[Data provided Boundary: Start]

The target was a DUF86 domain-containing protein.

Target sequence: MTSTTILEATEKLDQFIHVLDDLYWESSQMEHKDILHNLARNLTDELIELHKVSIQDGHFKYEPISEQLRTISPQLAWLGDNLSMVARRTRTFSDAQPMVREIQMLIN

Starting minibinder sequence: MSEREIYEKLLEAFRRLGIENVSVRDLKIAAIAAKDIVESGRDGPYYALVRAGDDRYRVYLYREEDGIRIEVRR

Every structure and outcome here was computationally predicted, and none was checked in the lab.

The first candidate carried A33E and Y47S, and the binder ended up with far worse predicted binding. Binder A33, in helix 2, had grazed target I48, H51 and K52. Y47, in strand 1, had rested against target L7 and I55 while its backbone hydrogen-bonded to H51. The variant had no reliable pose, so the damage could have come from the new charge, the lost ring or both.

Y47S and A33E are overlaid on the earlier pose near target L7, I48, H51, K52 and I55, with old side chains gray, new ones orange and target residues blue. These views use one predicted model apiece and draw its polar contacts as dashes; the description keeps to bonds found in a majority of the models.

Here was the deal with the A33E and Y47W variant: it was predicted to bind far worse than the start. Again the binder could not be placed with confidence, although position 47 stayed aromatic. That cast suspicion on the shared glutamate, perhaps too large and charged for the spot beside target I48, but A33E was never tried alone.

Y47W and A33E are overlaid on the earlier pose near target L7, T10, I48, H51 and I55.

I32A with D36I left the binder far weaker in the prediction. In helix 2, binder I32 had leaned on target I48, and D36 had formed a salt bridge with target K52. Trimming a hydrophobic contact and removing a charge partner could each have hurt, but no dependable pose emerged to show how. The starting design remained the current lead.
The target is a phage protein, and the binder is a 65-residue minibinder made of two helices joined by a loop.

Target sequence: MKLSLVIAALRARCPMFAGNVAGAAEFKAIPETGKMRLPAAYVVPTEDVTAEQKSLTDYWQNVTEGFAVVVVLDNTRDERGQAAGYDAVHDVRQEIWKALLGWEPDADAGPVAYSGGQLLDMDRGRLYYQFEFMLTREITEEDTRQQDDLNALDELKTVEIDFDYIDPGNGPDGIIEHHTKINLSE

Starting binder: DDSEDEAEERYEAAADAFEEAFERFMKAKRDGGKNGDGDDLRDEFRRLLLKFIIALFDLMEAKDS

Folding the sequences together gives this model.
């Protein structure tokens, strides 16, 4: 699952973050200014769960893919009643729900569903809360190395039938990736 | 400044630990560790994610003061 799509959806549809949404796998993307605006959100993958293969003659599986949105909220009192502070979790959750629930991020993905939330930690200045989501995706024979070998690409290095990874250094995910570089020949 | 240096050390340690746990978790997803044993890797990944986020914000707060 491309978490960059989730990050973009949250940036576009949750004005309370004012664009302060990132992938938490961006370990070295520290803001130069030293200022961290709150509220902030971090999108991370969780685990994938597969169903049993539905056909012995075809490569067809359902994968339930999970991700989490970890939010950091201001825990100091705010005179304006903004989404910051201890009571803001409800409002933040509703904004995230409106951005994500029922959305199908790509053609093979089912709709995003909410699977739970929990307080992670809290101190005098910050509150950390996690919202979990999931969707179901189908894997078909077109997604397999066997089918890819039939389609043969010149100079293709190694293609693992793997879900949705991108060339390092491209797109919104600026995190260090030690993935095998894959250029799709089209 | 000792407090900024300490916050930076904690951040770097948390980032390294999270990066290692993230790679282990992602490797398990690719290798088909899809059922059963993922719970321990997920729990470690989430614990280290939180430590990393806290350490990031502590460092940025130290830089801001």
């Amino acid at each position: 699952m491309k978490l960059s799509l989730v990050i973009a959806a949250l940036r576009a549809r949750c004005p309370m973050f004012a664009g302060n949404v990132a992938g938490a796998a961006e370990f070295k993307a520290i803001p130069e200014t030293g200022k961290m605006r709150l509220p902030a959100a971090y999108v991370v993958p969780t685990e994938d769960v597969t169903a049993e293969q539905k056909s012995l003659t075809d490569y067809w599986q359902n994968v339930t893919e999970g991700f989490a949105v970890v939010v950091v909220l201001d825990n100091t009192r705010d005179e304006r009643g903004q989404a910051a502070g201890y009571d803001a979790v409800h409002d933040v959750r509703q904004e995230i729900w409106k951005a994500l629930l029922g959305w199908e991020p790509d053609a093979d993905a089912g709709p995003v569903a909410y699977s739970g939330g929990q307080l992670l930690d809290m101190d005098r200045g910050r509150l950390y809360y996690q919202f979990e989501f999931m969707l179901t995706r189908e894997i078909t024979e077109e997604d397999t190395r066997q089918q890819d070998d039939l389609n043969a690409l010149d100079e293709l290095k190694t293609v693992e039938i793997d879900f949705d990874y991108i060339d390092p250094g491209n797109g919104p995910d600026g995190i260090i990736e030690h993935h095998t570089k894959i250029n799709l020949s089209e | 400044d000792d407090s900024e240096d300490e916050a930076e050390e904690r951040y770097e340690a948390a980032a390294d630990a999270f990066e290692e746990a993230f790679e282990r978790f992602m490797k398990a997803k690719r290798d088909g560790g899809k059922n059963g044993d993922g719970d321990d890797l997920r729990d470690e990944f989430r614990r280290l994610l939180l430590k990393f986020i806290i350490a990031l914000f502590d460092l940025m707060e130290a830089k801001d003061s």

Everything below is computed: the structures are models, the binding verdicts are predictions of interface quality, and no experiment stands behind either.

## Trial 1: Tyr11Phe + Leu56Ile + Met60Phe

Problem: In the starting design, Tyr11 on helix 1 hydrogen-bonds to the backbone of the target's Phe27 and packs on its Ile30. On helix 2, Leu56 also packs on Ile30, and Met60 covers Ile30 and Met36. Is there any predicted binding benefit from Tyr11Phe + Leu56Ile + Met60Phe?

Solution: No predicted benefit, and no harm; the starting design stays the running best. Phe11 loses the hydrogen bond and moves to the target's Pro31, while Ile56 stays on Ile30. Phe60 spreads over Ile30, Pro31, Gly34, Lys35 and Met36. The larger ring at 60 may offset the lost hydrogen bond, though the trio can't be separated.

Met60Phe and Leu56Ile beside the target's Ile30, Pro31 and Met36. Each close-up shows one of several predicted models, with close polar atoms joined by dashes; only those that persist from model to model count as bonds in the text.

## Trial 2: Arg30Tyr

[Data provided Boundary: End]

§ **Problem to work on**: Reproduce all the data exactly. Include every line.

§ **Solution to this task**:
The target was a DUF86 domain-containing protein.

Target sequence: MTSTTILEATEKLDQFIHVLDDLYWESSQMEHKDILHNLARNLTDELIELHKVSIQDGHFKYEPISEQLRTISPQLAWLGDNLSMVARRTRTFSDAQPMVREIQMLIN

Starting minibinder sequence: MSEREIYEKLLEAFRRLGIENVSVRDLKIAAIAAKDIVESGRDGPYYALVRAGDDRYRVYLYREEDGIRIEVRR

Every structure and outcome here was computationally predicted, and none was checked in the lab.

The first candidate carried A33E and Y47S, and the binder ended up with far worse predicted binding. Binder A33, in helix 2, had grazed target I48, H51 and K52. Y47, in strand 1, had rested against target L7 and I55 while its backbone hydrogen-bonded to H51. The variant had no reliable pose, so the damage could have come from the new charge, the lost ring or both.

Y47S and A33E are overlaid on the earlier pose near target L7, I48, H51, K52 and I55, with old side chains gray, new ones orange and target residues blue. These views use one predicted model apiece and draw its polar contacts as dashes; the description keeps to bonds found in a majority of the models.

Here was the deal with the A33E and Y47W variant: it was predicted to bind far worse than the start. Again the binder could not be placed with confidence, although position 47 stayed aromatic. That cast suspicion on the shared glutamate, perhaps too large and charged for the spot beside target I48, but A33E was never tried alone.

Y47W and A33E are overlaid on the earlier pose near target L7, T10, I48, H51 and I55.

I32A with D36I left the binder far weaker in the prediction. In helix 2, binder I32 had leaned on target I48, and D36 had formed a salt bridge with target K52. Trimming a hydrophobic contact and removing a charge partner could each have hurt, but no dependable pose emerged to show how. The starting design remained the current lead.
The target is a phage protein, and the binder is a 65-residue minibinder made of two helices joined by a loop.

Target sequence: MKLSLVIAALRARCPMFAGNVAGAAEFKAIPETGKMRLPAAYVVPTEDVTAEQKSLTDYWQNVTEGFAVVVVLDNTRDERGQAAGYDAVHDVRQEIWKALLGWEPDADAGPVAYSGGQLLDMDRGRLYYQFEFMLTREITEEDTRQQDDLNALDELKTVEIDFDYIDPGNGPDGIIEHHTKINLSE

Starting binder: DDSEDEAEERYEAAADAFEEAFERFMKAKRDGGKNGDGDDLRDEFRRLLLKFIIALFDLMEAKDS

Folding the sequences together gives this model.
């Protein structure tokens, strides 16, 4: 699952973050200014769960893919009643729900569903809360190395039938990736 | 400044630990560790994610003061 799509959806549809949404796998993307605006959100993958293969003659599986949105909220009192502070979790959750629930991020993905939330930690200045989501995706024979070998690409290095990874250094995910570089020949 | 240096050390340690746990978790997803044993890797990944986020914000707060 491309978490960059989730990050973009949250940036576009949750004005309370004012664009302060990132992938938490961006370990070295520290803001130069030293200022961290709150509220902030971090999108991370969780685990994938597969169903049993539905056909012995075809490569067809359902994968339930999970991700989490970890939010950091201001825990100091705010005179304006903004989404910051201890009571803001409800409002933040509703904004995230409106951005994500029922959305199908790509053609093979089912709709995003909410699977739970929990307080992670809290101190005098910050509150950390996690919202979990999931969707179901189908894997078909077109997604397999066997089918890819039939389609043969010149100079293709190694293609693992793997879900949705991108060339390092491209797109919104600026995190260090030690993935095998894959250029799709089209 | 000792407090900024300490916050930076904690951040770097948390980032390294999270990066290692993230790679282990992602490797398990690719290798088909899809059922059963993922719970321990997920729990470690989430614990280290939180430590990393806290350490990031502590460092940025130290830089801001």
């Amino acid at each position: 699952m491309k978490l960059s799509l989730v990050i973009a959806a949250l940036r576009a549809r949750c004005p309370m973050f004012a664009g302060n949404v990132a992938g938490a796998a961006e370990f070295k993307a520290i803001p130069e200014t030293g200022k961290m605006r709150l509220p902030a959100a971090y999108v991370v993958p969780t685990e994938d769960v597969t169903a049993e293969q539905k056909s012995l003659t075809d490569y067809w599986q359902n994968v339930t893919e999970g991700f989490a949105v970890v939010v950091v909220l201001d825990n100091t009192r705010d005179e304006r009643g903004q989404a910051a502070g201890y009571d803001a979790v409800h409002d933040v959750r509703q904004e995230i729900w409106k951005a994500l629930l029922g959305w199908e991020p790509d053609a093979d993905a089912g709709p995003v569903a909410y699977s739970g939330g929990q307080l992670l930690d809290m101190d005098r200045g910050r509150l950390y809360y996690q919202f979990e989501f999931m969707l179901t995706r189908e894997i078909t024979e077109e997604d397999t190395r066997q089918q890819d070998d039939l389609n043969a690409l010149d100079e293709l290095k190694t293609v693992e039938i793997d879900f949705d990874y991108i060339d390092p250094g491209n797109g919104p995910d600026g995190i260090i990736e030690h993935h095998t570089k894959i250029n799709l020949s089209e | 400044d000792d407090s900024e240096d300490e916050a930076e050390e904690r951040y770097e340690a948390a980032a390294d630990a999270f990066e290692e746990a993230f790679e282990r978790f992602m490797k398990a997803k690719r290798d088909g560790g899809k059922n059963g044993d993922g719970d321990d890797l997920r729990d470690e990944f989430r614990r280290l994610l939180l430590k990393f986020i806290i350490a990031l914000f502590d460092l940025m707060e130290a830089k801001d003061s």

Everything below is computed: the structures are models, the binding verdicts are predictions of interface quality, and no experiment stands behind either.

## Trial 1: Tyr11Phe + Leu56Ile + Met60Phe

Problem: In the starting design, Tyr11 on helix 1 hydrogen-bonds to the backbone of the target's Phe27 and packs on its Ile30. On helix 2, Leu56 also packs on Ile30, and Met60 covers Ile30 and Met36. Is there any predicted binding benefit from Tyr11Phe + Leu56Ile + Met60Phe?

Solution: No predicted benefit, and no harm; the starting design stays the running best. Phe11 loses the hydrogen bond and moves to the target's Pro31, while Ile56 stays on Ile30. Phe60 spreads over Ile30, Pro31, Gly34, Lys35 and Met36. The larger ring at 60 may offset the lost hydrogen bond, though the trio can't be separated.

Met60Phe and Leu56Ile beside the target's Ile30, Pro31 and Met36. Each close-up shows one of several predicted models, with close polar atoms joined by dashes; only those that persist from model to model count as bonds in the text.

## Trial 2: Arg30Tyr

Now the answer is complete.